● Exercise: How many lines in the material below include the string "hydrogen"? Answer with the number only.
>>>>
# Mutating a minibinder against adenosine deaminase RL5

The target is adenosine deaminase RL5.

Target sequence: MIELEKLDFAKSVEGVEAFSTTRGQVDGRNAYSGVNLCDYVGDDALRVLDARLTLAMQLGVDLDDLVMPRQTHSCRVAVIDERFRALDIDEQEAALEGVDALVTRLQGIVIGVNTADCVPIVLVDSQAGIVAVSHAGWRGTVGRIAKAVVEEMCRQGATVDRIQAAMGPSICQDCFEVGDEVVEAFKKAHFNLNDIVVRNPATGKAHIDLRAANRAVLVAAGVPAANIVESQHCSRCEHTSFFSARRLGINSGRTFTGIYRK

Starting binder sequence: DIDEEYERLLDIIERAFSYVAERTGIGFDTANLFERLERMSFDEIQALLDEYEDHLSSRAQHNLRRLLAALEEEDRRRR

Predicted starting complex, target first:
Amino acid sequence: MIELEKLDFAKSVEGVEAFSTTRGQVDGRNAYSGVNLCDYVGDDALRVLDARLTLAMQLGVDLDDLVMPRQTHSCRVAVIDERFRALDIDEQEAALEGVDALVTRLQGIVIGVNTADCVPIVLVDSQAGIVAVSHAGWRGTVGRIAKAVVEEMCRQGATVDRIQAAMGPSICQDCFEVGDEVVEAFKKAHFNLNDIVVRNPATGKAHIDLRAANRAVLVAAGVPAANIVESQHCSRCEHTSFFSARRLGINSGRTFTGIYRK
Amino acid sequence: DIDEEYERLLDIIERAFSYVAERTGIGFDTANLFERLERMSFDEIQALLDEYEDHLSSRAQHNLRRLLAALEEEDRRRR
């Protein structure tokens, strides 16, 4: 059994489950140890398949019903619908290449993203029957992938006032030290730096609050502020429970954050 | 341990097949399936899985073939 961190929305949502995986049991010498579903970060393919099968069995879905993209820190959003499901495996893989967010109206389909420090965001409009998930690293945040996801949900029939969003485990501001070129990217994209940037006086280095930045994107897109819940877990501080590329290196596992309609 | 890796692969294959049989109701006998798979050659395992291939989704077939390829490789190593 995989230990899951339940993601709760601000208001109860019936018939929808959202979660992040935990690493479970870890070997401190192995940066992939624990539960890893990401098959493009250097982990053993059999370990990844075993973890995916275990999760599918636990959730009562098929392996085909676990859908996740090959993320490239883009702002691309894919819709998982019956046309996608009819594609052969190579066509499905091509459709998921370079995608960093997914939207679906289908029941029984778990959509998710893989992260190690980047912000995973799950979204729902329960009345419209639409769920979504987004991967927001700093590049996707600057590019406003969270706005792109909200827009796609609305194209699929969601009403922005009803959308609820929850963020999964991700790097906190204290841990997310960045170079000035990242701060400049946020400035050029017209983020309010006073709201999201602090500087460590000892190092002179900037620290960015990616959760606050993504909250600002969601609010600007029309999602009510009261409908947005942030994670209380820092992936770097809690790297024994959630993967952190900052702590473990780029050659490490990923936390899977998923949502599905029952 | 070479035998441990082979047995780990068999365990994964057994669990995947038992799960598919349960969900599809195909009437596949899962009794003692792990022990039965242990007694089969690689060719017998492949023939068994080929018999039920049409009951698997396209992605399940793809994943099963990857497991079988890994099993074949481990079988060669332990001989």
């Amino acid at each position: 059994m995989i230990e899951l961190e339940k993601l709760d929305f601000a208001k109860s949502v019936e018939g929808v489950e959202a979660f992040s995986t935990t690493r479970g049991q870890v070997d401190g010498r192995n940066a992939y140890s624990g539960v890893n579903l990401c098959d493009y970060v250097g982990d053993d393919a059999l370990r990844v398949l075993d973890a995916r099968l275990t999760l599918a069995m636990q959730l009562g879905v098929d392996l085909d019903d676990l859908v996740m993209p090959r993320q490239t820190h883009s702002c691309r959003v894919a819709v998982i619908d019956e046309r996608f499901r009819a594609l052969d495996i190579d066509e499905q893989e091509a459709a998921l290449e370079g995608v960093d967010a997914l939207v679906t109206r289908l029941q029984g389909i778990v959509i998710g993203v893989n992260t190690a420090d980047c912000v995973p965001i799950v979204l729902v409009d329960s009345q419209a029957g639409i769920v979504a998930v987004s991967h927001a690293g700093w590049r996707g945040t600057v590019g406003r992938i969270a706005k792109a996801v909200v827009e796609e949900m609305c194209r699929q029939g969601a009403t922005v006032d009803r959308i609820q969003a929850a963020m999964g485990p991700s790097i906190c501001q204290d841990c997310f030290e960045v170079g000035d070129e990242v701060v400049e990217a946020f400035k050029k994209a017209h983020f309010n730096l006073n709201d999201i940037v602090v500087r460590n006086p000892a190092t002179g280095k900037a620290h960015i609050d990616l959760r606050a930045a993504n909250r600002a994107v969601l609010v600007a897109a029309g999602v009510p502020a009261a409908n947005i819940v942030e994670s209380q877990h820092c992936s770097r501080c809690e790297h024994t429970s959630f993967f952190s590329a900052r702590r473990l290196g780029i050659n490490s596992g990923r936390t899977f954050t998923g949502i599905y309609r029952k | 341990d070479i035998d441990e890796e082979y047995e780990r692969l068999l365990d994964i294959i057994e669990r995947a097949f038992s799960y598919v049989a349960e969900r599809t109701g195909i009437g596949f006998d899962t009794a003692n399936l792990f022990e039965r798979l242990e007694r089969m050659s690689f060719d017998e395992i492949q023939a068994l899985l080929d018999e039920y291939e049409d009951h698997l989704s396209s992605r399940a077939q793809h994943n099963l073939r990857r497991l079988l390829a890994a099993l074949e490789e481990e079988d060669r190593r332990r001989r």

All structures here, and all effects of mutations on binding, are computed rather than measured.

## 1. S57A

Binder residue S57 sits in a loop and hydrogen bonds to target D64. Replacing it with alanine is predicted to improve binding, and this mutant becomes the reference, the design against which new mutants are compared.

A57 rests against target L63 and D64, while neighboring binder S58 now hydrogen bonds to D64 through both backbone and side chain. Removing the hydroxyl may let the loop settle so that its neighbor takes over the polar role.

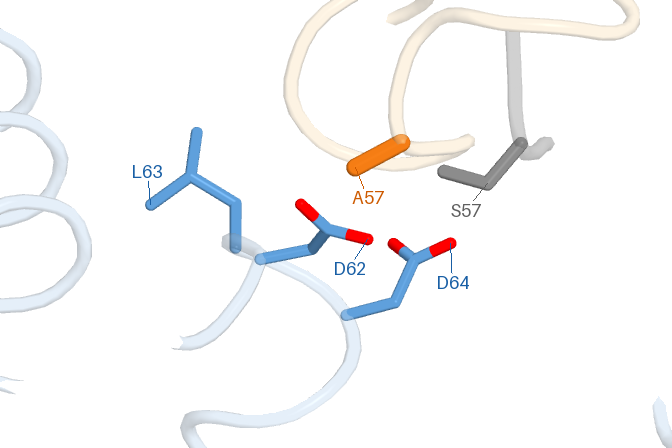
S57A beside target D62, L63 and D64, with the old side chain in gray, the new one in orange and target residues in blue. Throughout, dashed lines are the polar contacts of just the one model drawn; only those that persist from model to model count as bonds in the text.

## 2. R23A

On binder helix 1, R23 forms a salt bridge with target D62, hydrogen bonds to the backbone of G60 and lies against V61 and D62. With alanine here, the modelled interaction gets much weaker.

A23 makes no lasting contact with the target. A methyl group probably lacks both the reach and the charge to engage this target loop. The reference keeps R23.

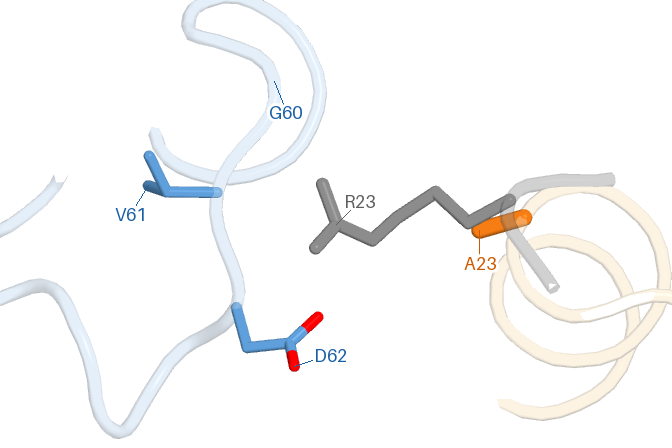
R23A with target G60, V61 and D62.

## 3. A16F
<<<<
● Exercise output: 3